_To do_
Beginning with the line below that contains "structure tokens, strides" and ending with the line that contains "Q: Glu6, early", retype every line exactly. Pictures are not copied.

_Task data_
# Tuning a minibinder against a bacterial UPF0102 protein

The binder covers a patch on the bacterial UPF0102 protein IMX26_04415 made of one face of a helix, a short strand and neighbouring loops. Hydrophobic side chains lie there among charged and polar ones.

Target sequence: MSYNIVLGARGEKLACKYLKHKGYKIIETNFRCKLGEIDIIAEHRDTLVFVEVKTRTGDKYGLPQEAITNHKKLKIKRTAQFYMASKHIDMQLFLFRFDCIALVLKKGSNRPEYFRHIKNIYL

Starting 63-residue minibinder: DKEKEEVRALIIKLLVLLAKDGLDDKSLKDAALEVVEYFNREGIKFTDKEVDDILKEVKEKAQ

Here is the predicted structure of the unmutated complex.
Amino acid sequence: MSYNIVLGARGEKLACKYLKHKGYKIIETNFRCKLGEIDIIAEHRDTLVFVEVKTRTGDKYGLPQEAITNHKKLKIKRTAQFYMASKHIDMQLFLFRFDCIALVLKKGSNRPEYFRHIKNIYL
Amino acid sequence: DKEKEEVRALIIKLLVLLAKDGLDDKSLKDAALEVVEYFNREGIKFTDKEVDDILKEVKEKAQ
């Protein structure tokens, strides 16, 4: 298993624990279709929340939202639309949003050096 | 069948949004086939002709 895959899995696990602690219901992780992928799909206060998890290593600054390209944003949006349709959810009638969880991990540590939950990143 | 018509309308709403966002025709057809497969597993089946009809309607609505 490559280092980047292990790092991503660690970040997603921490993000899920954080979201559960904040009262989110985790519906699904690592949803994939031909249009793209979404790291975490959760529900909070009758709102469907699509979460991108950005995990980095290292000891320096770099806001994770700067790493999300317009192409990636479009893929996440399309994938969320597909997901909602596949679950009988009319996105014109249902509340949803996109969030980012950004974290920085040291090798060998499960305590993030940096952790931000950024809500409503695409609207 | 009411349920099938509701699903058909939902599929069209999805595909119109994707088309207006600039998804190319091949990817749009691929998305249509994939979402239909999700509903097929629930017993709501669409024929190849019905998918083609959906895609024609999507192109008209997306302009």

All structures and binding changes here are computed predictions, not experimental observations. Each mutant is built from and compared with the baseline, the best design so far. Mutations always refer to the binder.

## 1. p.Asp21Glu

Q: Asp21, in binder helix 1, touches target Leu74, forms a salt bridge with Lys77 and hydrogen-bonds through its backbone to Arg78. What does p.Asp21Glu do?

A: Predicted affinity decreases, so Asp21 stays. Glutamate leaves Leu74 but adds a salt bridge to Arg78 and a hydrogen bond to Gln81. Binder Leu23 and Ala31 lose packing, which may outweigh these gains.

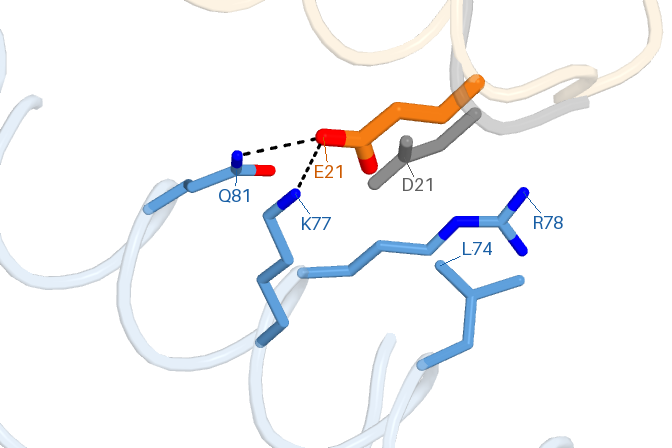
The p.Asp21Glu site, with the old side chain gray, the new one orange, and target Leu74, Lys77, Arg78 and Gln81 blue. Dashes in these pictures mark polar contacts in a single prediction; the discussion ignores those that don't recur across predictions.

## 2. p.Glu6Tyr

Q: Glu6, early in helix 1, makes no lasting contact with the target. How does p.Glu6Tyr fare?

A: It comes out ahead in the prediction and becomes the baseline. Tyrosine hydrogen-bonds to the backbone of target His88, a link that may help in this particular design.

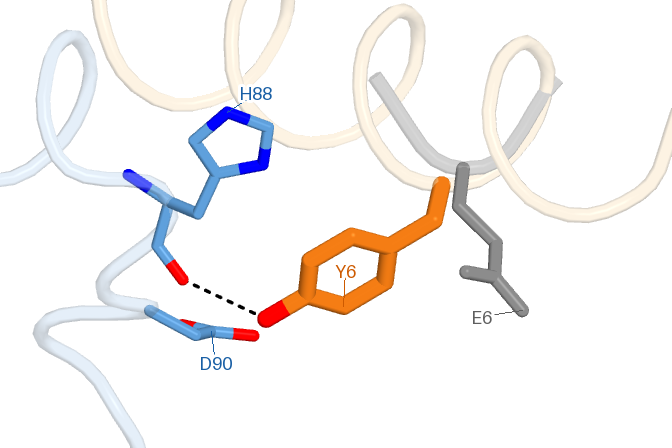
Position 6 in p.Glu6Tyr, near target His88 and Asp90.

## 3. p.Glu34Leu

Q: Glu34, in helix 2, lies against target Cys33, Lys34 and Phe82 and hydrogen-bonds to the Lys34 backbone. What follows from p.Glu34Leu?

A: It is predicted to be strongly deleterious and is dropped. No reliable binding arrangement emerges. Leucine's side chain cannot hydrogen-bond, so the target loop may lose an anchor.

_The completed task_
């Protein structure tokens, strides 16, 4: 298993624990279709929340939202639309949003050096 | 069948949004086939002709 895959899995696990602690219901992780992928799909206060998890290593600054390209944003949006349709959810009638969880991990540590939950990143 | 018509309308709403966002025709057809497969597993089946009809309607609505 490559280092980047292990790092991503660690970040997603921490993000899920954080979201559960904040009262989110985790519906699904690592949803994939031909249009793209979404790291975490959760529900909070009758709102469907699509979460991108950005995990980095290292000891320096770099806001994770700067790493999300317009192409990636479009893929996440399309994938969320597909997901909602596949679950009988009319996105014109249902509340949803996109969030980012950004974290920085040291090798060998499960305590993030940096952790931000950024809500409503695409609207 | 009411349920099938509701699903058909939902599929069209999805595909119109994707088309207006600039998804190319091949990817749009691929998305249509994939979402239909999700509903097929629930017993709501669409024929190849019905998918083609959906895609024609999507192109008209997306302009």

All structures and binding changes here are computed predictions, not experimental observations. Each mutant is built from and compared with the baseline, the best design so far. Mutations always refer to the binder.

## 1. p.Asp21Glu

Q: Asp21, in binder helix 1, touches target Leu74, forms a salt bridge with Lys77 and hydrogen-bonds through its backbone to Arg78. What does p.Asp21Glu do?

A: Predicted affinity decreases, so Asp21 stays. Glutamate leaves Leu74 but adds a salt bridge to Arg78 and a hydrogen bond to Gln81. Binder Leu23 and Ala31 lose packing, which may outweigh these gains.

The p.Asp21Glu site, with the old side chain gray, the new one orange, and target Leu74, Lys77, Arg78 and Gln81 blue. Dashes in these pictures mark polar contacts in a single prediction; the discussion ignores those that don't recur across predictions.

## 2. p.Glu6Tyr

Q: Glu6, early in helix 1, makes no lasting contact with the target. How does p.Glu6Tyr fare?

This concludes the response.